Derek Briggs is the director of the Peabody Museum of Natural History. He studies the taphonomy and evolutionary significance of preserved fossils, decays and minerilazations, molecular preservation, and the Cambrian radiation.





IV: Impact on Humanity
Scientists never thought they would be able to recreate images of dinosaurs that lived over 

64 million years ago. "The reality of what we achieved didn't really sink in until I saw the color reconstruction," stated Briggs. "At that point I felt very emotional, like we had ... brought something back from the dead—or at least gone back in time and taken its picture." Todays research promises brighter more advanced technology for the future. Finding the prehistoric colorations in dinosaurs will provide the role of color within their behavior.Some features, like the crest, might have allowed the dinosaur to attract mates. But white and black limb feathers might have helped Anchiornis escape predators.

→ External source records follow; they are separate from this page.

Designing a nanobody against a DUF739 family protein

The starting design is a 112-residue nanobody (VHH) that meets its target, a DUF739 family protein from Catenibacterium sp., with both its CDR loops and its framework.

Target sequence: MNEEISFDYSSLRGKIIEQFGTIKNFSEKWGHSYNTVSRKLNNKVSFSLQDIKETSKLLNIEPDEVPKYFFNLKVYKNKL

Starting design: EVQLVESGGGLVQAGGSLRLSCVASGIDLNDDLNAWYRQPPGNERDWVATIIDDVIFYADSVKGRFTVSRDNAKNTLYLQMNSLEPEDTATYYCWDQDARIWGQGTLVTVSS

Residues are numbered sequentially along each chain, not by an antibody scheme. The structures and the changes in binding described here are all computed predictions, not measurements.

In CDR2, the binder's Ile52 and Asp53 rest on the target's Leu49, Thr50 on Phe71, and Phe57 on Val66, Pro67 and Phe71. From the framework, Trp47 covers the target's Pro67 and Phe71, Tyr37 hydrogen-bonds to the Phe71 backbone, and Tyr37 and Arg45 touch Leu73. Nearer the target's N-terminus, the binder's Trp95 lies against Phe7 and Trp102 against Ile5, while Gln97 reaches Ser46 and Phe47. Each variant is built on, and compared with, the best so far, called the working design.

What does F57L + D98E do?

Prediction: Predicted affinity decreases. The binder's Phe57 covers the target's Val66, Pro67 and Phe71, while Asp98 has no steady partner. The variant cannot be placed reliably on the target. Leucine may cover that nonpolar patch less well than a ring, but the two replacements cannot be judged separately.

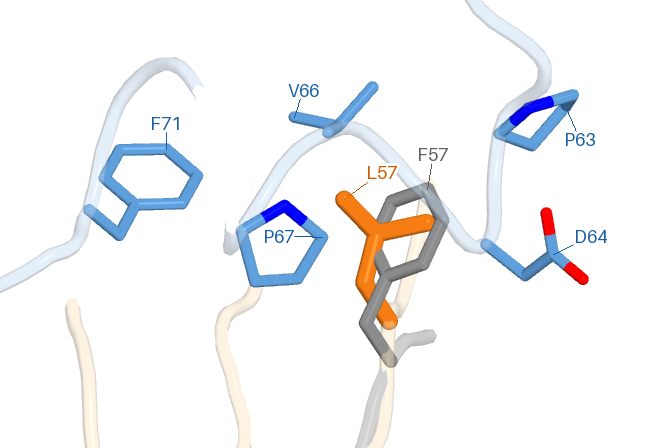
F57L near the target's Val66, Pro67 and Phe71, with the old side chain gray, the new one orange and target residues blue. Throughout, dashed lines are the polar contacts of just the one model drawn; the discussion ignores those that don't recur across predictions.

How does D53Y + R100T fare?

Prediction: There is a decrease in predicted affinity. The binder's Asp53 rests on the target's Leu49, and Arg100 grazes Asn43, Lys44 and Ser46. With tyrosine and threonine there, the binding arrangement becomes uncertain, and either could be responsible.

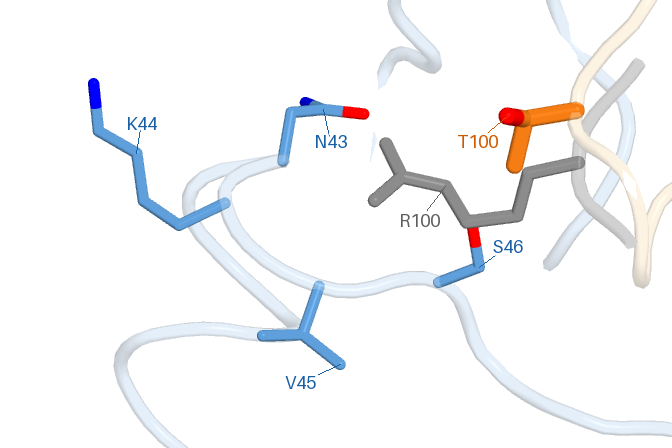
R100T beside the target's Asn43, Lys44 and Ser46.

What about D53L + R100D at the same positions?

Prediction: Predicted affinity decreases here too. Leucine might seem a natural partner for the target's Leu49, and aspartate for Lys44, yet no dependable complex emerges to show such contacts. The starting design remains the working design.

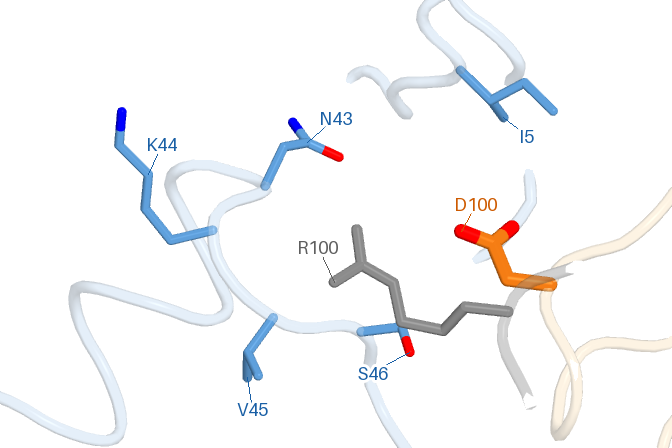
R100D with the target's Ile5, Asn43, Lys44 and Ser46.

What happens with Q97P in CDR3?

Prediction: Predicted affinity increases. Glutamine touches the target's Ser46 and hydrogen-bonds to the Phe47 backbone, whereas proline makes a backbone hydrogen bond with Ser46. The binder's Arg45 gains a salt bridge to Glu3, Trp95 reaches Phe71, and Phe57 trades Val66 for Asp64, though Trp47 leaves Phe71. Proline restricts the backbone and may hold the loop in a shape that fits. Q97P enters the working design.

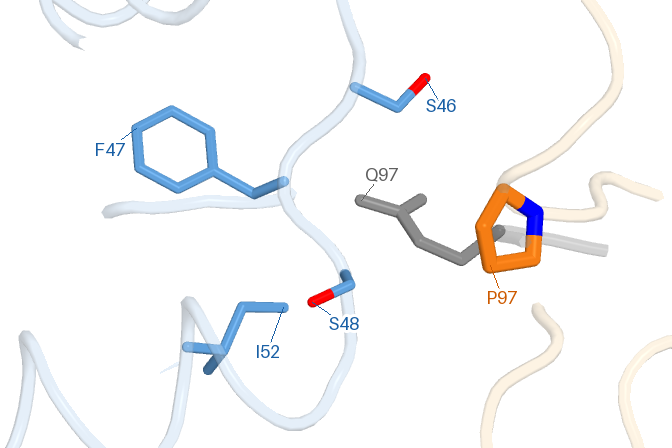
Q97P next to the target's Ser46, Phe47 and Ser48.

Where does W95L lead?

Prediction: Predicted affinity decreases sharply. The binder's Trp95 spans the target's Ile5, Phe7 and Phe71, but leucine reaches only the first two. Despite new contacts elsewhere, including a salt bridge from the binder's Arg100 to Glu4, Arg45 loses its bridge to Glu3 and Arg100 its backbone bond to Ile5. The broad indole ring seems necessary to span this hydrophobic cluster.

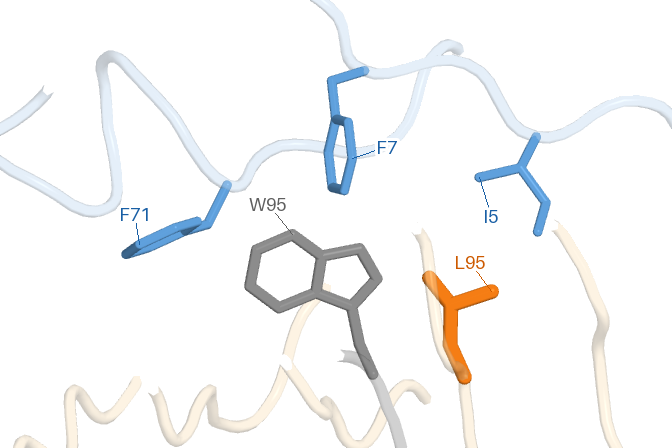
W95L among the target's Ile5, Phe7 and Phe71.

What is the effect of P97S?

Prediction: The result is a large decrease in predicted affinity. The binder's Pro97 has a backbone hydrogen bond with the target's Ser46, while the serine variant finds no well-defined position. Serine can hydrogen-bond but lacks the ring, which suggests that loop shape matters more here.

A number of living animals like zebras use similar color patterns to dazzle predators, so that they can run away.  Thus solving just another piece of the evolution puzzle. Not just birdlike dinos have feathers; many of the reptiles have been discovered to have hairlike fragments, similar to human hair,often
 called dino fuzz,which is linked to bird feathers.  Researchers can intend on a lot more scientific discoveries and progressions as they study more and more into the fossil life of dinosaurs. 
The transformation of mankind's view of dinosaurs from dull to flamboyant was made possible by a discovery by Yale graduate student Jakob Vinther in the Department of Geology and Geophysics. Vinther was studying the ink sac of an ancient squid and realized that microscopic granular-like features within the fossil were actually melanosomes -- a cellular organelle that contains melanin, a light-absorbing pigment in animals, including birds. By knowing the historic background of these animals not only will it give us information on the dinosaurs themselves but  also insight on the type of animal that they may have similarities like. By viewing one of todays birds we can maybe learn some of the certain traits that the dinosaur-ancestors had. 


V. Journal Article:
The National Geographic
True-Colored Dinosaur Revealed
Noted By Andrew Berger   





A team of Chinese and British scientists reported that the first clear evidence of dinosaur colors from studies of 125-million-year-old fossils of a dinosaur called Sinosauropteryx. Many pictures have been painted multiple times, but the colors were products of a painter’s imagination, not a scientist’s laboratory. Dinosaur fossils are mostly drab collections of mineralized bones. A few preserve traces of skin, and fewer still preserve structures that many scientists have argued are feathers.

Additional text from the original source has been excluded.